# Exercise
Lines from the beginning of the data through the line containing "structure tokens, strides" are to be copied exactly, with no other line included.

# Records for this exercise
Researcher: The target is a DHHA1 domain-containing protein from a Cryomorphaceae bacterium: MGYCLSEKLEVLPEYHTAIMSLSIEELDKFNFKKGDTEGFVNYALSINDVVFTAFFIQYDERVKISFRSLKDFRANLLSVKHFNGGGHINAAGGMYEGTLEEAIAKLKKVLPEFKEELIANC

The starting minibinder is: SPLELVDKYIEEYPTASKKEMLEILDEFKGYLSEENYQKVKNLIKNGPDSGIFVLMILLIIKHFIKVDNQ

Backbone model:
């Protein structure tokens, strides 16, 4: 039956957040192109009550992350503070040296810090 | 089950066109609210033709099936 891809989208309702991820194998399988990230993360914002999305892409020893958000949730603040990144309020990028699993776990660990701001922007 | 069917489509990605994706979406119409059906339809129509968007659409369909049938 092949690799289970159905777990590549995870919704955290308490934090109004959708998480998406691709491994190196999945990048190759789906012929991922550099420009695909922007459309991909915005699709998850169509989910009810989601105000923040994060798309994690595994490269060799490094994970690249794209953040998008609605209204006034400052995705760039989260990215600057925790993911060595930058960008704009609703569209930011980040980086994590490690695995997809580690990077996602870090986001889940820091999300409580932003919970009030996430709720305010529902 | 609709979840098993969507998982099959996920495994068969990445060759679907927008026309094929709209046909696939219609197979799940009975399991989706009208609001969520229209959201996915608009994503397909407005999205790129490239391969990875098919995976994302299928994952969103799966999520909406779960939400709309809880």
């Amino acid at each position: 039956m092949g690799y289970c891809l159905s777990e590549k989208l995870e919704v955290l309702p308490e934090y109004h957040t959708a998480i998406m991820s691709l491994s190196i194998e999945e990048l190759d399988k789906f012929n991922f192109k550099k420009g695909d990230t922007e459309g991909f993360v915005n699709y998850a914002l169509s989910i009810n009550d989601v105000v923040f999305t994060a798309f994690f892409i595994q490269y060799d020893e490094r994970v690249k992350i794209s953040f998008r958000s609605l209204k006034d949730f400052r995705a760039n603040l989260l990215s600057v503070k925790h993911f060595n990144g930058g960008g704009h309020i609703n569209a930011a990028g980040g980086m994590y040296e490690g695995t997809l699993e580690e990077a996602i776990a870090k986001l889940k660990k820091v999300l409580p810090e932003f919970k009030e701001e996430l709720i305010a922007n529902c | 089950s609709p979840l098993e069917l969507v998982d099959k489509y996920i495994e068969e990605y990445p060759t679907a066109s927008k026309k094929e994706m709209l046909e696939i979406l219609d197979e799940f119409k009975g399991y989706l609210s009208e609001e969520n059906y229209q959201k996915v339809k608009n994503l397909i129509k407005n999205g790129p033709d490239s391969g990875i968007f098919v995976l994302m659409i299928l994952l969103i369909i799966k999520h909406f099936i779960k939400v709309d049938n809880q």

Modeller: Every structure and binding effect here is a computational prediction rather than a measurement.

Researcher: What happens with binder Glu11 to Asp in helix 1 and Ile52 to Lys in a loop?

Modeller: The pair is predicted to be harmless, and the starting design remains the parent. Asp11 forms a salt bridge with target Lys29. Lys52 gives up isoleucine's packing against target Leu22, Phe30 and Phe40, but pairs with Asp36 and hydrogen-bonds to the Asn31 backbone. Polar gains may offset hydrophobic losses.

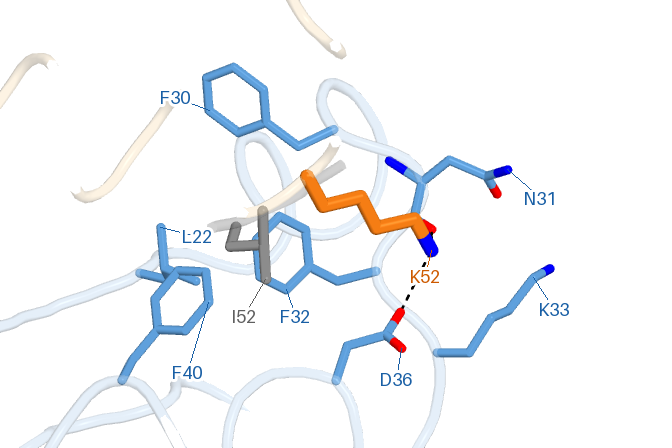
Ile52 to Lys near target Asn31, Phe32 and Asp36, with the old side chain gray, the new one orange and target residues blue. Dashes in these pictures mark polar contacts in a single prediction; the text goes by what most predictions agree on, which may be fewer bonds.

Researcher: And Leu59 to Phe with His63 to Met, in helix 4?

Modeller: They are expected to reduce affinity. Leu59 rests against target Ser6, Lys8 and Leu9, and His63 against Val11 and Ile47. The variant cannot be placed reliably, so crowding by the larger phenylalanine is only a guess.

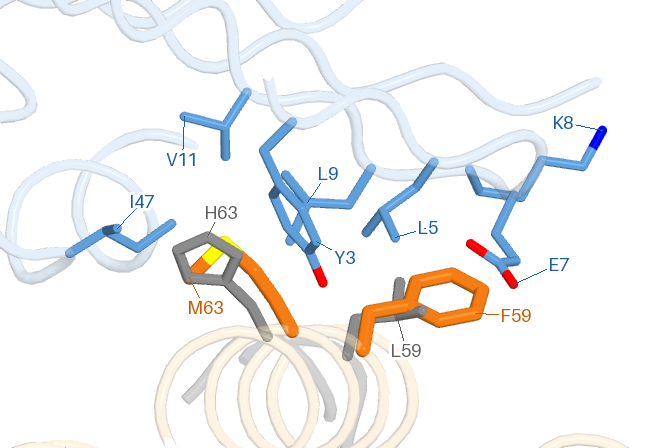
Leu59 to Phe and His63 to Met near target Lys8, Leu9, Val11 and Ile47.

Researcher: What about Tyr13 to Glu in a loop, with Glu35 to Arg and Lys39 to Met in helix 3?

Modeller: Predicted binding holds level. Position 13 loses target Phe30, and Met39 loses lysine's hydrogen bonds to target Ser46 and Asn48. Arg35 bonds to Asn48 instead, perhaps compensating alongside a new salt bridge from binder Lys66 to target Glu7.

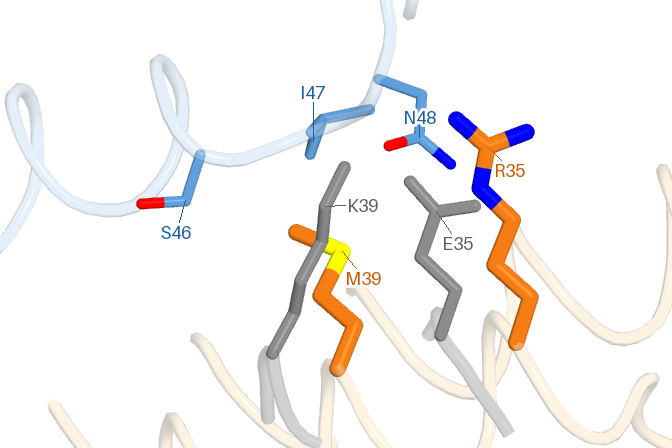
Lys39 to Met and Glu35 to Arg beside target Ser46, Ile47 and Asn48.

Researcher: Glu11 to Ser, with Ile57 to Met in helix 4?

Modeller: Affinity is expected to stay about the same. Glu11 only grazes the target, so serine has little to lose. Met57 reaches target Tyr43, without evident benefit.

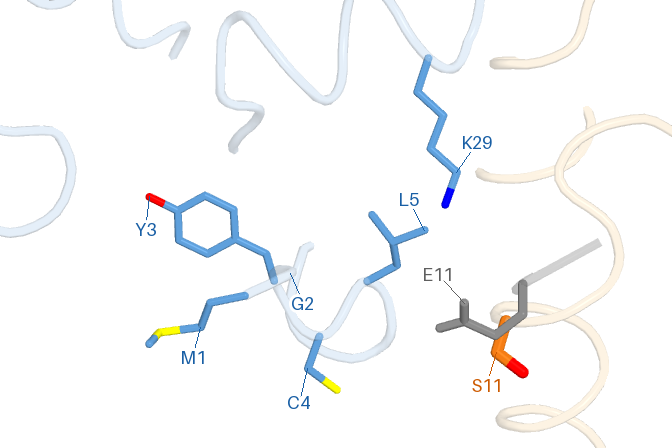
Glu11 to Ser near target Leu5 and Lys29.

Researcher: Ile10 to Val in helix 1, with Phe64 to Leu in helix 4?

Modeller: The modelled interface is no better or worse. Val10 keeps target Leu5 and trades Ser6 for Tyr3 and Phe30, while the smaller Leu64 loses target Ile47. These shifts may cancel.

# Task output
Researcher: The target is a DHHA1 domain-containing protein from a Cryomorphaceae bacterium: MGYCLSEKLEVLPEYHTAIMSLSIEELDKFNFKKGDTEGFVNYALSINDVVFTAFFIQYDERVKISFRSLKDFRANLLSVKHFNGGGHINAAGGMYEGTLEEAIAKLKKVLPEFKEELIANC

The starting minibinder is: SPLELVDKYIEEYPTASKKEMLEILDEFKGYLSEENYQKVKNLIKNGPDSGIFVLMILLIIKHFIKVDNQ

Backbone model:
């Protein structure tokens, strides 16, 4: 039956957040192109009550992350503070040296810090 | 089950066109609210033709099936 891809989208309702991820194998399988990230993360914002999305892409020893958000949730603040990144309020990028699993776990660990701001922007 | 069917489509990605994706979406119409059906339809129509968007659409369909049938 092949690799289970159905777990590549995870919704955290308490934090109004959708998480998406691709491994190196999945990048190759789906012929991922550099420009695909922007459309991909915005699709998850169509989910009810989601105000923040994060798309994690595994490269060799490094994970690249794209953040998008609605209204006034400052995705760039989260990215600057925790993911060595930058960008704009609703569209930011980040980086994590490690695995997809580690990077996602870090986001889940820091999300409580932003919970009030996430709720305010529902 | 609709979840098993969507998982099959996920495994068969990445060759679907927008026309094929709209046909696939219609197979799940009975399991989706009208609001969520229209959201996915608009994503397909407005999205790129490239391969990875098919995976994302299928994952969103799966999520909406779960939400709309809880």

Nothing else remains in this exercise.